[[ LISTED RECORDS open ]]

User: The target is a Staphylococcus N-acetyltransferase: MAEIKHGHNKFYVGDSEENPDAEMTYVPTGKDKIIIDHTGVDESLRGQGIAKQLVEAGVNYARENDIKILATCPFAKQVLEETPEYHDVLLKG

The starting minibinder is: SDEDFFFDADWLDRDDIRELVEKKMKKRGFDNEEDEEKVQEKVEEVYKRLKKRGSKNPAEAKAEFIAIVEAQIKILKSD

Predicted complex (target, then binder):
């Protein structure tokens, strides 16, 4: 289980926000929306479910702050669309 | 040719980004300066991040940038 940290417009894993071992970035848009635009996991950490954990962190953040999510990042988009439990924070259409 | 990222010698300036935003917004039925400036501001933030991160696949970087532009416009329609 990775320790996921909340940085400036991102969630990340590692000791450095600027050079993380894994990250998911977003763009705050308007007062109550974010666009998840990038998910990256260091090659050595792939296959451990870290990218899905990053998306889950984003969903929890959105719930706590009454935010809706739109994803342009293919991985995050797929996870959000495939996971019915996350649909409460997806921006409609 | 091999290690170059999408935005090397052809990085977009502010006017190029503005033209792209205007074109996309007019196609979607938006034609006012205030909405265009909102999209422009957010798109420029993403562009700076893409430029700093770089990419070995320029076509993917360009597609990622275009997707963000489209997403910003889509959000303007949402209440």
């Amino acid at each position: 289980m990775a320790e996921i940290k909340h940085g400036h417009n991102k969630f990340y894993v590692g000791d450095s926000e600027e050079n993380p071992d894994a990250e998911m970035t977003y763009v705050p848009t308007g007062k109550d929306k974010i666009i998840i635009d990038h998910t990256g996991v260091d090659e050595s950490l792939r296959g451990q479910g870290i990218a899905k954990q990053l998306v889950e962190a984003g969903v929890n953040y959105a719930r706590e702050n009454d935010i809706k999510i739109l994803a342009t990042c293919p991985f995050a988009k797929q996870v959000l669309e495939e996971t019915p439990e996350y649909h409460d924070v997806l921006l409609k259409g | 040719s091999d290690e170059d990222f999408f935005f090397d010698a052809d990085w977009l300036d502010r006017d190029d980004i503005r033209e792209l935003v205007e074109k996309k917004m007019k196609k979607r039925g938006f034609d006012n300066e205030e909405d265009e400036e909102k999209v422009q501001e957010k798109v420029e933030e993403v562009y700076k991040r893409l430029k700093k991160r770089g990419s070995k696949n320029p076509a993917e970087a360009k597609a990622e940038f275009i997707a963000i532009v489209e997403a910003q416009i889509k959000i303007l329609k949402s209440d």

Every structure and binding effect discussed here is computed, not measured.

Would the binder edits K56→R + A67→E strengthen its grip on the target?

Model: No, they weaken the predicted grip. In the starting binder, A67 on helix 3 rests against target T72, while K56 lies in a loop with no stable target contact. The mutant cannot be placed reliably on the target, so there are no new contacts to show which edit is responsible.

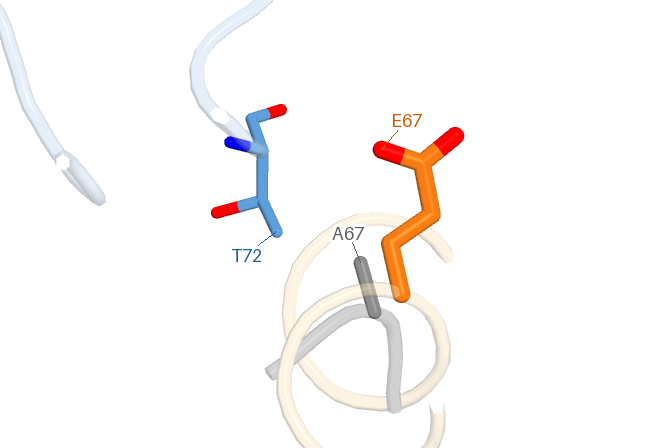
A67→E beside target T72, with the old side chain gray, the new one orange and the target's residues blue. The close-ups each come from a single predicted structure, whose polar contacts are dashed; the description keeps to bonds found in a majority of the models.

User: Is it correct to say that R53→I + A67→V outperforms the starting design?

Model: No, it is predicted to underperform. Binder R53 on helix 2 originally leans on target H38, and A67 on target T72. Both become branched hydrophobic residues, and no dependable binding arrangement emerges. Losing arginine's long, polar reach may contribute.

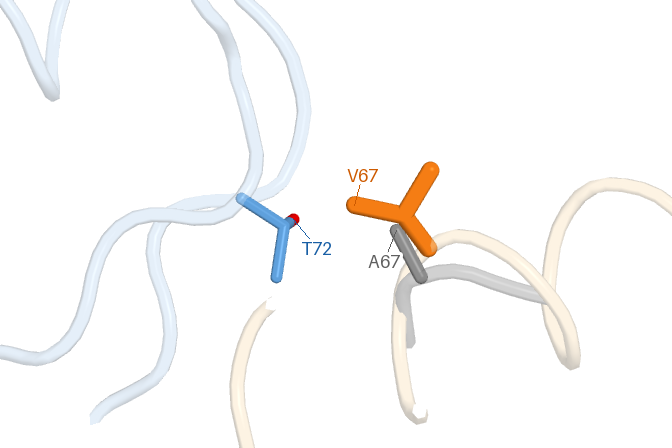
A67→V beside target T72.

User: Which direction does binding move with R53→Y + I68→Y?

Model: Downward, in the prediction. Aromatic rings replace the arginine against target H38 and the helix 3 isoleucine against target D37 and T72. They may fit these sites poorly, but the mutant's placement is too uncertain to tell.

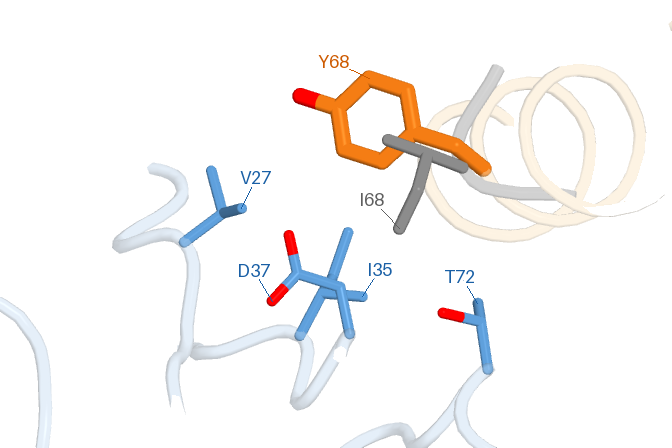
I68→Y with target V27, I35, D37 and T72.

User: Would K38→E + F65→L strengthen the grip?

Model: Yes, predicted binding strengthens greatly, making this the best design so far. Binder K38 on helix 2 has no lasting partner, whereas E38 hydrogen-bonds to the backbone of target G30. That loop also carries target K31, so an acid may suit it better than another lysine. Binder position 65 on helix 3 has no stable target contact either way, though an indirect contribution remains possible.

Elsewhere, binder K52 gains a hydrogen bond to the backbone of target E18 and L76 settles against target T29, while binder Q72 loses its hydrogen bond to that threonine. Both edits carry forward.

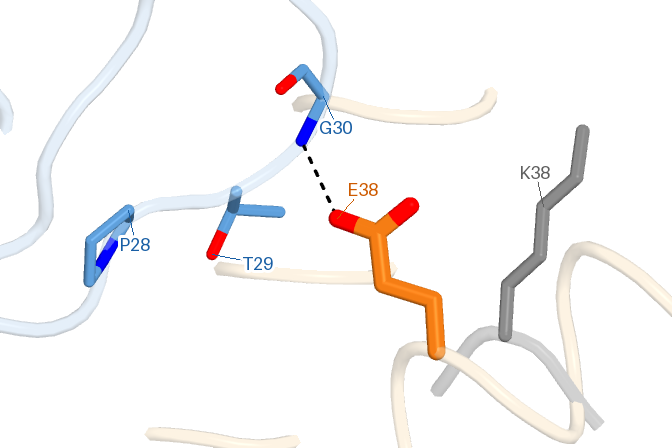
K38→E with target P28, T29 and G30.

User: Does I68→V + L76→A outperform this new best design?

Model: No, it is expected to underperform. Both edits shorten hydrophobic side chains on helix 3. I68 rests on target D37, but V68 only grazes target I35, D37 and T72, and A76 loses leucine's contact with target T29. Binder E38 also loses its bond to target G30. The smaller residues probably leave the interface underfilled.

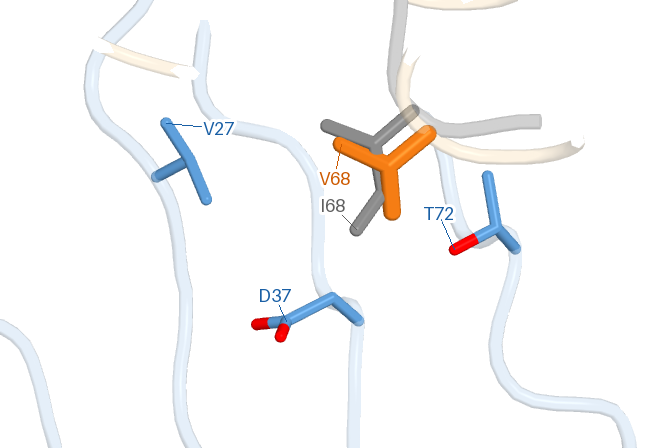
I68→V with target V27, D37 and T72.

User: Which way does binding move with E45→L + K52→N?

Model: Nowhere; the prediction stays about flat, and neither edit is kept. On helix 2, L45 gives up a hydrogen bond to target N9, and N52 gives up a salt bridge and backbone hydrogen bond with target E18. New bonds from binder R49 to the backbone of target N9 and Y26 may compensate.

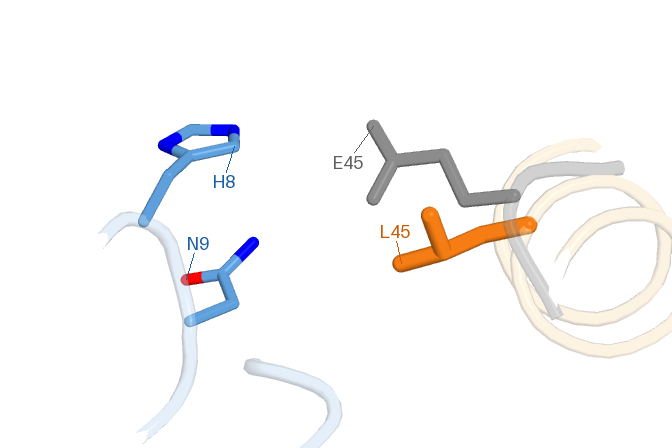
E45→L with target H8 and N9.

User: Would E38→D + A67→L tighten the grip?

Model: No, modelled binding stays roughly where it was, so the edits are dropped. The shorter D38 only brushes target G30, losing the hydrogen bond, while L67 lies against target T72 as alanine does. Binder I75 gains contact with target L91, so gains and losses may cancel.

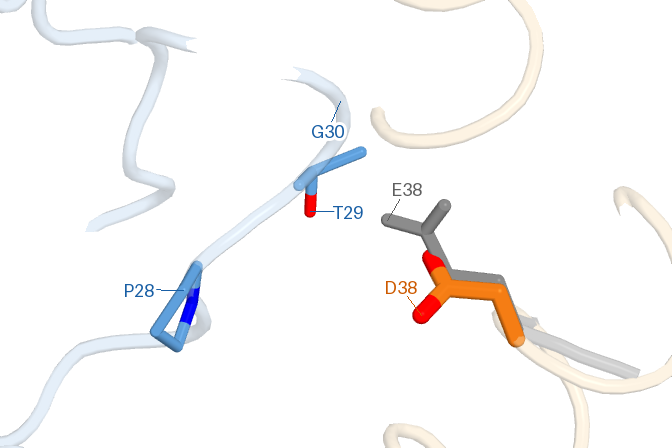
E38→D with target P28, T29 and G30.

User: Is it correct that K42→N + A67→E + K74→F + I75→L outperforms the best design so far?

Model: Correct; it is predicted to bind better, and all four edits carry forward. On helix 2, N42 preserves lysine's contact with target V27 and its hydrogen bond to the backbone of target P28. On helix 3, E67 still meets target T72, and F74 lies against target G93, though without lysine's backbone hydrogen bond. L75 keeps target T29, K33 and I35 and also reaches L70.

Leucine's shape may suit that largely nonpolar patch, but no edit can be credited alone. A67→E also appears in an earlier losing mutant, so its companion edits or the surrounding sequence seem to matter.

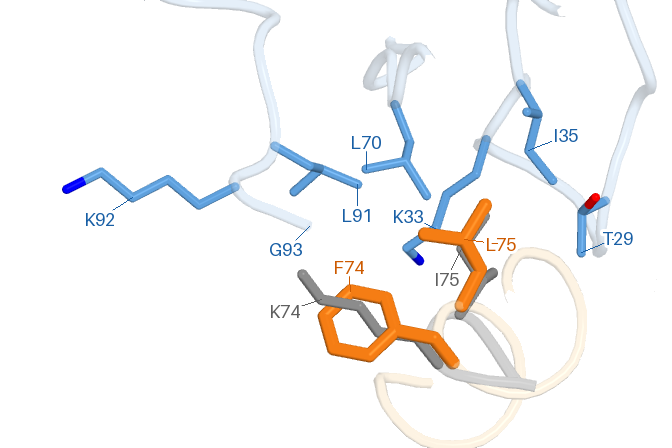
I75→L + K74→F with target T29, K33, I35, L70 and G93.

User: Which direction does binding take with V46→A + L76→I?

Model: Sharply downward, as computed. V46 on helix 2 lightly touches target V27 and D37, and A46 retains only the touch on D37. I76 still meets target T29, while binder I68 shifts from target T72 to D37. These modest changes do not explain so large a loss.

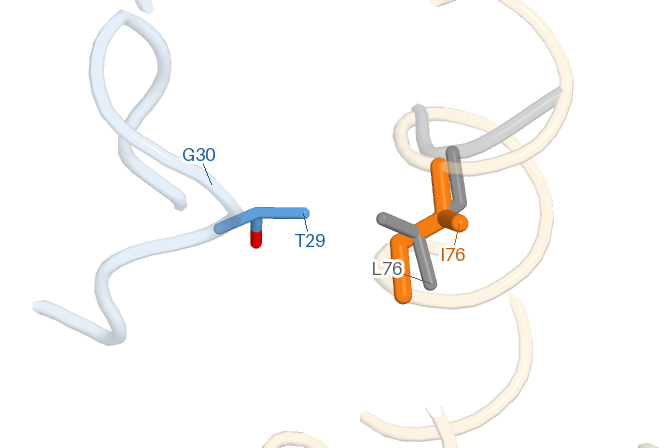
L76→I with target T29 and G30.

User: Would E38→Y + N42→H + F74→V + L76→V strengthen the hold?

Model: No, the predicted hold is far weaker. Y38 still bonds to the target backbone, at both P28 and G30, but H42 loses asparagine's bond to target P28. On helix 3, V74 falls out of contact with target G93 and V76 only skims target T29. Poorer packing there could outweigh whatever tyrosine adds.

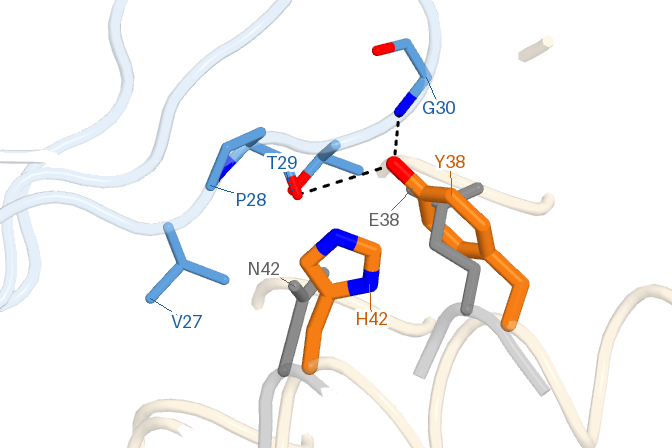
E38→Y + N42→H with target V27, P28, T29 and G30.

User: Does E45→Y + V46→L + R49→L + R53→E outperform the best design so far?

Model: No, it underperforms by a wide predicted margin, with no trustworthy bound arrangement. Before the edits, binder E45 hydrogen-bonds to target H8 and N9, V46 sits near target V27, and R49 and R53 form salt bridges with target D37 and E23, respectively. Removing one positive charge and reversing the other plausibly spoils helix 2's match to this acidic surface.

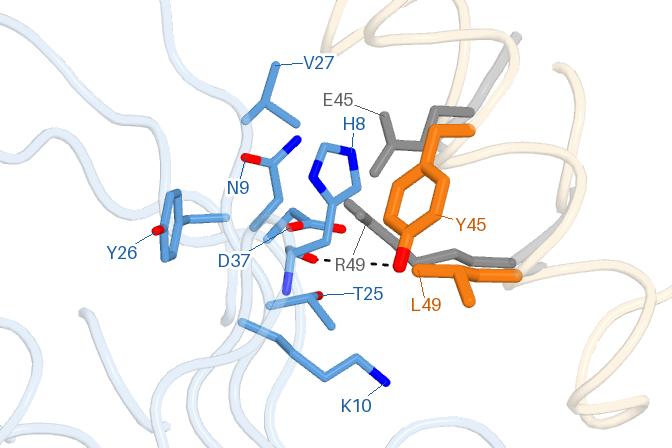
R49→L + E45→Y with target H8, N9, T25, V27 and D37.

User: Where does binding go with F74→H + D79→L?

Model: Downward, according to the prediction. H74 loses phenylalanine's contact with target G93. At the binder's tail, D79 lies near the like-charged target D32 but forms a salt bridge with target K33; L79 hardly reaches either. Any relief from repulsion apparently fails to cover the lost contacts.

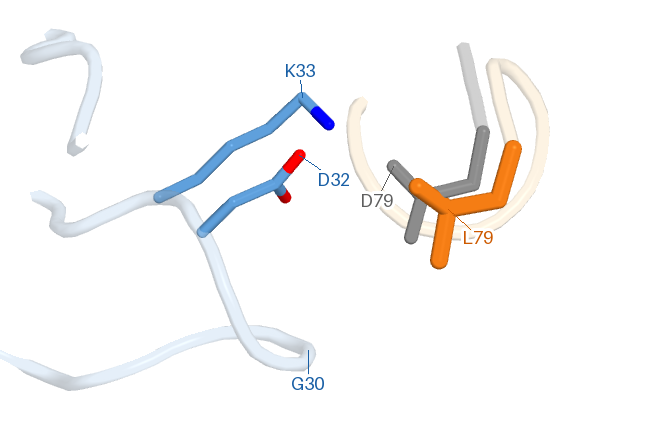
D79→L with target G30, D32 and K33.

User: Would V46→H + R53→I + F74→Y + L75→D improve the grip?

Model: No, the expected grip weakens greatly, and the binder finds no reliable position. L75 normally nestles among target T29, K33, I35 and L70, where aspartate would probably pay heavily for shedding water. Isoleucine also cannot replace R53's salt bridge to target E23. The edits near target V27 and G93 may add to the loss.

[[ LISTED RECORDS closed ]]

→ **BRIEF**
Scan the data above for the string "design" and copy each line where it appears.

→ **OUTPUT BELOW**
User: Is it correct to say that R53→I + A67→V outperforms the starting design?
Model: Yes, predicted binding strengthens greatly, making this the best design so far. Binder K38 on helix 2 has no lasting partner, whereas E38 hydrogen-bonds to the backbone of target G30. That loop also carries target K31, so an acid may suit it better than another lysine. Binder position 65 on helix 3 has no stable target contact either way, though an indirect contribution remains possible.
User: Does I68→V + L76→A outperform this new best design?
User: Is it correct that K42→N + A67→E + K74→F + I75→L outperforms the best design so far?
User: Does E45→Y + V46→L + R49→L + R53→E outperform the best design so far?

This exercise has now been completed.